Intervista esclusiva all'ex portiere che racconta una carriera straordinaria iniziata a 17 anni. Con le sue parate ha regalato l'ultima Champions ai bianconeri: «Contro l'Atletico basta un episodio. La qualificazione è ancora possibile al 50 per cento. In bianconero ho imparato cosa sia il professionismo»
ANGELO PERUZZI (35 anni, 7 mesi e 20 giorni) l'8 ottobre 2005 in Italia-Slovenia 1-0© Bartoletti

Angelo Peruzzi, uno dei più grandi portieri della storia del calcio italiano, oggi dirigente della Lazio. Vorrei cominciare da una curiosità personale: ma è vero, come si è detto e letto, che da ragazzo ti sei allenato… andando a pescare senza amo e filo, solo con le mani? «Metà verità e metà leggenda».

Qual è la mezza verità?
«Che sì, è verissimo, come altri ragazzi del mio paese, mi piaceva andare ad acciuffare i pesci nei ruscelli, affondando direttamente le mani nell’acqua.
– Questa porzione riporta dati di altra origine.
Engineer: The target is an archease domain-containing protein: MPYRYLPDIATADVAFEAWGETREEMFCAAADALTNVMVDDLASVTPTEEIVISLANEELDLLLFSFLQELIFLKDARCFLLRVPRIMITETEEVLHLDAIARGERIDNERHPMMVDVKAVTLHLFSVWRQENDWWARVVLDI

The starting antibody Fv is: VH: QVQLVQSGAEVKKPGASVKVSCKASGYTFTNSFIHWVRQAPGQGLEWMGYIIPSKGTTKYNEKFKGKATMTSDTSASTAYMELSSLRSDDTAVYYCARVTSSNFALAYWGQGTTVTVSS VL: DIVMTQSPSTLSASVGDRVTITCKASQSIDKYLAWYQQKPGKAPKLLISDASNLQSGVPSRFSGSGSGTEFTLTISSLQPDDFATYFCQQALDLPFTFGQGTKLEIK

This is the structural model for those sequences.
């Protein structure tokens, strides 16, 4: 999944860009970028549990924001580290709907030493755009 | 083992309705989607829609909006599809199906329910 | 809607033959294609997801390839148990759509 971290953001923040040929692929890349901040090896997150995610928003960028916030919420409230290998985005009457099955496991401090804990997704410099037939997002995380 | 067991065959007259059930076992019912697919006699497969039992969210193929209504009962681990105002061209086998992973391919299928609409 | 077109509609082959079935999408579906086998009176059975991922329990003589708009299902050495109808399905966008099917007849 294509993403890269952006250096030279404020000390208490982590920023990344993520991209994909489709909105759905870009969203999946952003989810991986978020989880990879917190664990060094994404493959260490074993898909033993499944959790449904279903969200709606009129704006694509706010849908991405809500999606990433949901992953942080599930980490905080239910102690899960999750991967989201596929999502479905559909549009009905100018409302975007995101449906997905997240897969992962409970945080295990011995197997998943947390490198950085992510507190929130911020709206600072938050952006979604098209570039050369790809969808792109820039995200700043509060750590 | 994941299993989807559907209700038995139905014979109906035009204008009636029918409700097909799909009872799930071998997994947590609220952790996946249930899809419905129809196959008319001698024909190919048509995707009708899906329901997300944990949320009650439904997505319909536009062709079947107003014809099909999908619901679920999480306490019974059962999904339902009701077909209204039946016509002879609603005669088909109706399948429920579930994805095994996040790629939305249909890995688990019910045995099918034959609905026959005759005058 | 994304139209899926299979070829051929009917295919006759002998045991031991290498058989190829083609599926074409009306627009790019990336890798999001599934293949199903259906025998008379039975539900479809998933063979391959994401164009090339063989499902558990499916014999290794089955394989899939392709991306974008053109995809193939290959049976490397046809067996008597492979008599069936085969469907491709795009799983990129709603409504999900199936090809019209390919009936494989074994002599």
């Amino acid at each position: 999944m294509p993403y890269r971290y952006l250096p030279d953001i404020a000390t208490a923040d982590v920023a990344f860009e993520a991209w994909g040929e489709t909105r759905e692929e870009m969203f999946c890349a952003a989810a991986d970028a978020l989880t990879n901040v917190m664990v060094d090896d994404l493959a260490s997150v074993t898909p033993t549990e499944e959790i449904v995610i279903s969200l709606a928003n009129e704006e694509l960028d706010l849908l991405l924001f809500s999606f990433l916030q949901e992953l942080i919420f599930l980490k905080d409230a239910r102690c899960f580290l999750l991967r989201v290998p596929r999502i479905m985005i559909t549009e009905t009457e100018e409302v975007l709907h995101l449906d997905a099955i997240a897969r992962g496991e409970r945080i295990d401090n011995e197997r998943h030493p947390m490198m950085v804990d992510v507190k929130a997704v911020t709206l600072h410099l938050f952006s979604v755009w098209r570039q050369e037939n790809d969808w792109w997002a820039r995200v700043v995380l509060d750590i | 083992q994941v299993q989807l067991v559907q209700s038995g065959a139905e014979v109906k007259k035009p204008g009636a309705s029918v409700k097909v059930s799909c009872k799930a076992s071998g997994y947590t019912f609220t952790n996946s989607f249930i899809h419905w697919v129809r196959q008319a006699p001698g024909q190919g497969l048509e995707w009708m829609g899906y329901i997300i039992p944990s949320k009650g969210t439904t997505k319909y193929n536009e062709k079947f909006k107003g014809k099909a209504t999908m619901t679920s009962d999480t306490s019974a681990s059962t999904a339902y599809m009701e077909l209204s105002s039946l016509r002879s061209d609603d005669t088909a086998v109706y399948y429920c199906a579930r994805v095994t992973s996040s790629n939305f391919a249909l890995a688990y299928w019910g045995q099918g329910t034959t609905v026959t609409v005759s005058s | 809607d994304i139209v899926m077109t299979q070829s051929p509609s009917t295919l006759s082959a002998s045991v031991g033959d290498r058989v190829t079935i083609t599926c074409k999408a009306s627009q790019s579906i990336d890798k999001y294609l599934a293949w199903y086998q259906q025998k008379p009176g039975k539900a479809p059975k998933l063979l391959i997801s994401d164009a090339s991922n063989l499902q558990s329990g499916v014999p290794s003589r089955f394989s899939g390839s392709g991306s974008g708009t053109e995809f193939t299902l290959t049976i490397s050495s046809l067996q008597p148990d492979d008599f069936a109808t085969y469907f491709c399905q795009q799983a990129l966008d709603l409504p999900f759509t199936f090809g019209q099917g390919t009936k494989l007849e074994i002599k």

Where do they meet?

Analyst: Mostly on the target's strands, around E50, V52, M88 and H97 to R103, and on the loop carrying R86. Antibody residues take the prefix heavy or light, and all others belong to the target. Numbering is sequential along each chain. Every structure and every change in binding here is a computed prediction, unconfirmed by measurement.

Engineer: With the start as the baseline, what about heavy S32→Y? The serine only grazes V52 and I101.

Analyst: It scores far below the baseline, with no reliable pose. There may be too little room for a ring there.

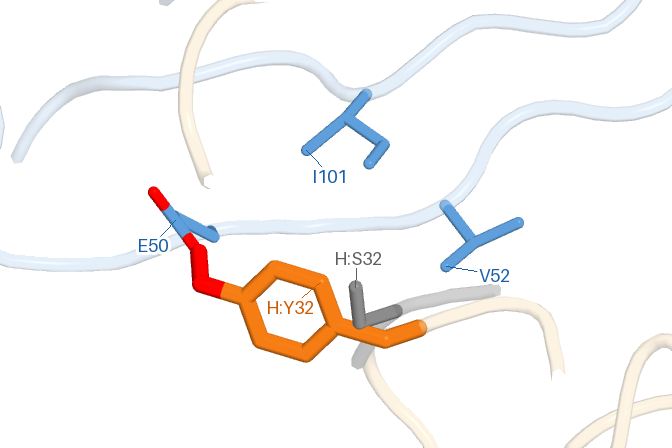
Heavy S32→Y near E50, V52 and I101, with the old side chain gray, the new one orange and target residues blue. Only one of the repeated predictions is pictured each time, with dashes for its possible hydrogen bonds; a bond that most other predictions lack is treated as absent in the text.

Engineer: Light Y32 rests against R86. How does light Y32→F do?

Una discreta prova di abilità».

E la leggenda?
«La leggenda è che tutto questo sia servito per imparare a parare. Non scherziamo. Il calcio è un’altra cosa».
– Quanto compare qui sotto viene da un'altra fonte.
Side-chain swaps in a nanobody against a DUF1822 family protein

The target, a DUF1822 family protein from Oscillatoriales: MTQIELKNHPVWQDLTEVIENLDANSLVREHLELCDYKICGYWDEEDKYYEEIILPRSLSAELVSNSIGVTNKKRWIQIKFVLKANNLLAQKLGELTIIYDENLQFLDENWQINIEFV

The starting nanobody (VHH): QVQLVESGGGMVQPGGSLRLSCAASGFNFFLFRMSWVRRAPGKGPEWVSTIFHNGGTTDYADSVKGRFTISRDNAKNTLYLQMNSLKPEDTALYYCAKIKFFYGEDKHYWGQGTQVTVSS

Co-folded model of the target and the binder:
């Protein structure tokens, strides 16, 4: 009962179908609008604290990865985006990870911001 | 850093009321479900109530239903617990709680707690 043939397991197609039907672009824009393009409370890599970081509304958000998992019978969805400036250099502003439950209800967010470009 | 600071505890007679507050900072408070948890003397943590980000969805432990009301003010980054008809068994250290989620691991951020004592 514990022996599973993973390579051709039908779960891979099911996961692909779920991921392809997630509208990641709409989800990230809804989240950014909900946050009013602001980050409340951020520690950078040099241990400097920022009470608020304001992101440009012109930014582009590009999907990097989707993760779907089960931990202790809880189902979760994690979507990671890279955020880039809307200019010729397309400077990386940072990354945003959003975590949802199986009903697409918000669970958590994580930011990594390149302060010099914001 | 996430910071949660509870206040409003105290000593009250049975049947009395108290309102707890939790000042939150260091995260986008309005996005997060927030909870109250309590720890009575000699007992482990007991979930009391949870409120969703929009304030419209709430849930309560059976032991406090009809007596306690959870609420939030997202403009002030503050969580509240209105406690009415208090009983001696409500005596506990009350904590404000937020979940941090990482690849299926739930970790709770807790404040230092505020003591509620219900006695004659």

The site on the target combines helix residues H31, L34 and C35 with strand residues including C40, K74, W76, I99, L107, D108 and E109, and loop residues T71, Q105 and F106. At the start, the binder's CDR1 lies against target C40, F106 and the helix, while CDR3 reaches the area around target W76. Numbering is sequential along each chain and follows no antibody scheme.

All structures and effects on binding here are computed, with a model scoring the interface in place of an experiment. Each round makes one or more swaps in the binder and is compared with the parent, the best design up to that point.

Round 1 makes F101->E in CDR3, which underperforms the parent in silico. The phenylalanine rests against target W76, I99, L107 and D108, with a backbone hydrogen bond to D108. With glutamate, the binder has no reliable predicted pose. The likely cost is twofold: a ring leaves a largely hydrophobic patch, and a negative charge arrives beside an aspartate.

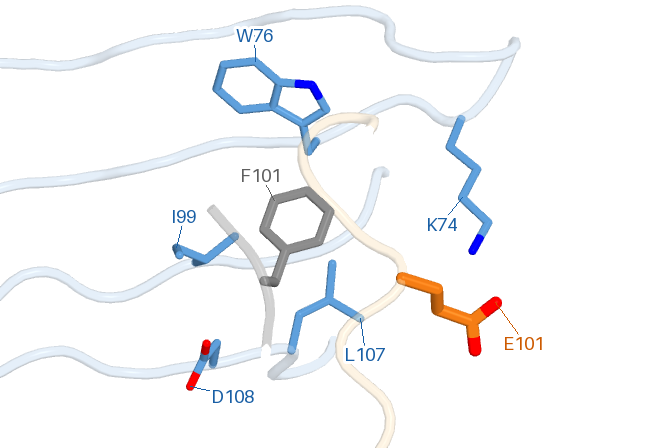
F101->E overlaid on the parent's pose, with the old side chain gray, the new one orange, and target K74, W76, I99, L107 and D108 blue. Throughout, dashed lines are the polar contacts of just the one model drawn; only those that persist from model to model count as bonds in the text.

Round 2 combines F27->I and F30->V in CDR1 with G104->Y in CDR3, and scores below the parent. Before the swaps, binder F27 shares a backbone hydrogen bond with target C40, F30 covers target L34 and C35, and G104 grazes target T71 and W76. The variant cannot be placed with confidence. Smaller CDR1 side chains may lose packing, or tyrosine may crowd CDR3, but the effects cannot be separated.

E allora veniamo a oggi. Com’è la vita dopo un 3-0 nel derby?
«Si sta molto meglio, siamo contenti. Eravamo stati eliminati dall’Europa League, avevamo parecchi infortunati. Insomma, vivevamo un momento non troppo felice. Il derby ci ha restituito una bella carica, dopo il pareggio in Coppa Italia col Milan. Ma non dobbiamo pensare che la stagione sia finita col derby. Questo sì sarebbe un errore».

Hai incontrato Totti negli spogliatoi?
«No, non ci siamo visti. Pensavo di salutarlo a fine partita, ma era impegnatissimo in una riunione».

[...]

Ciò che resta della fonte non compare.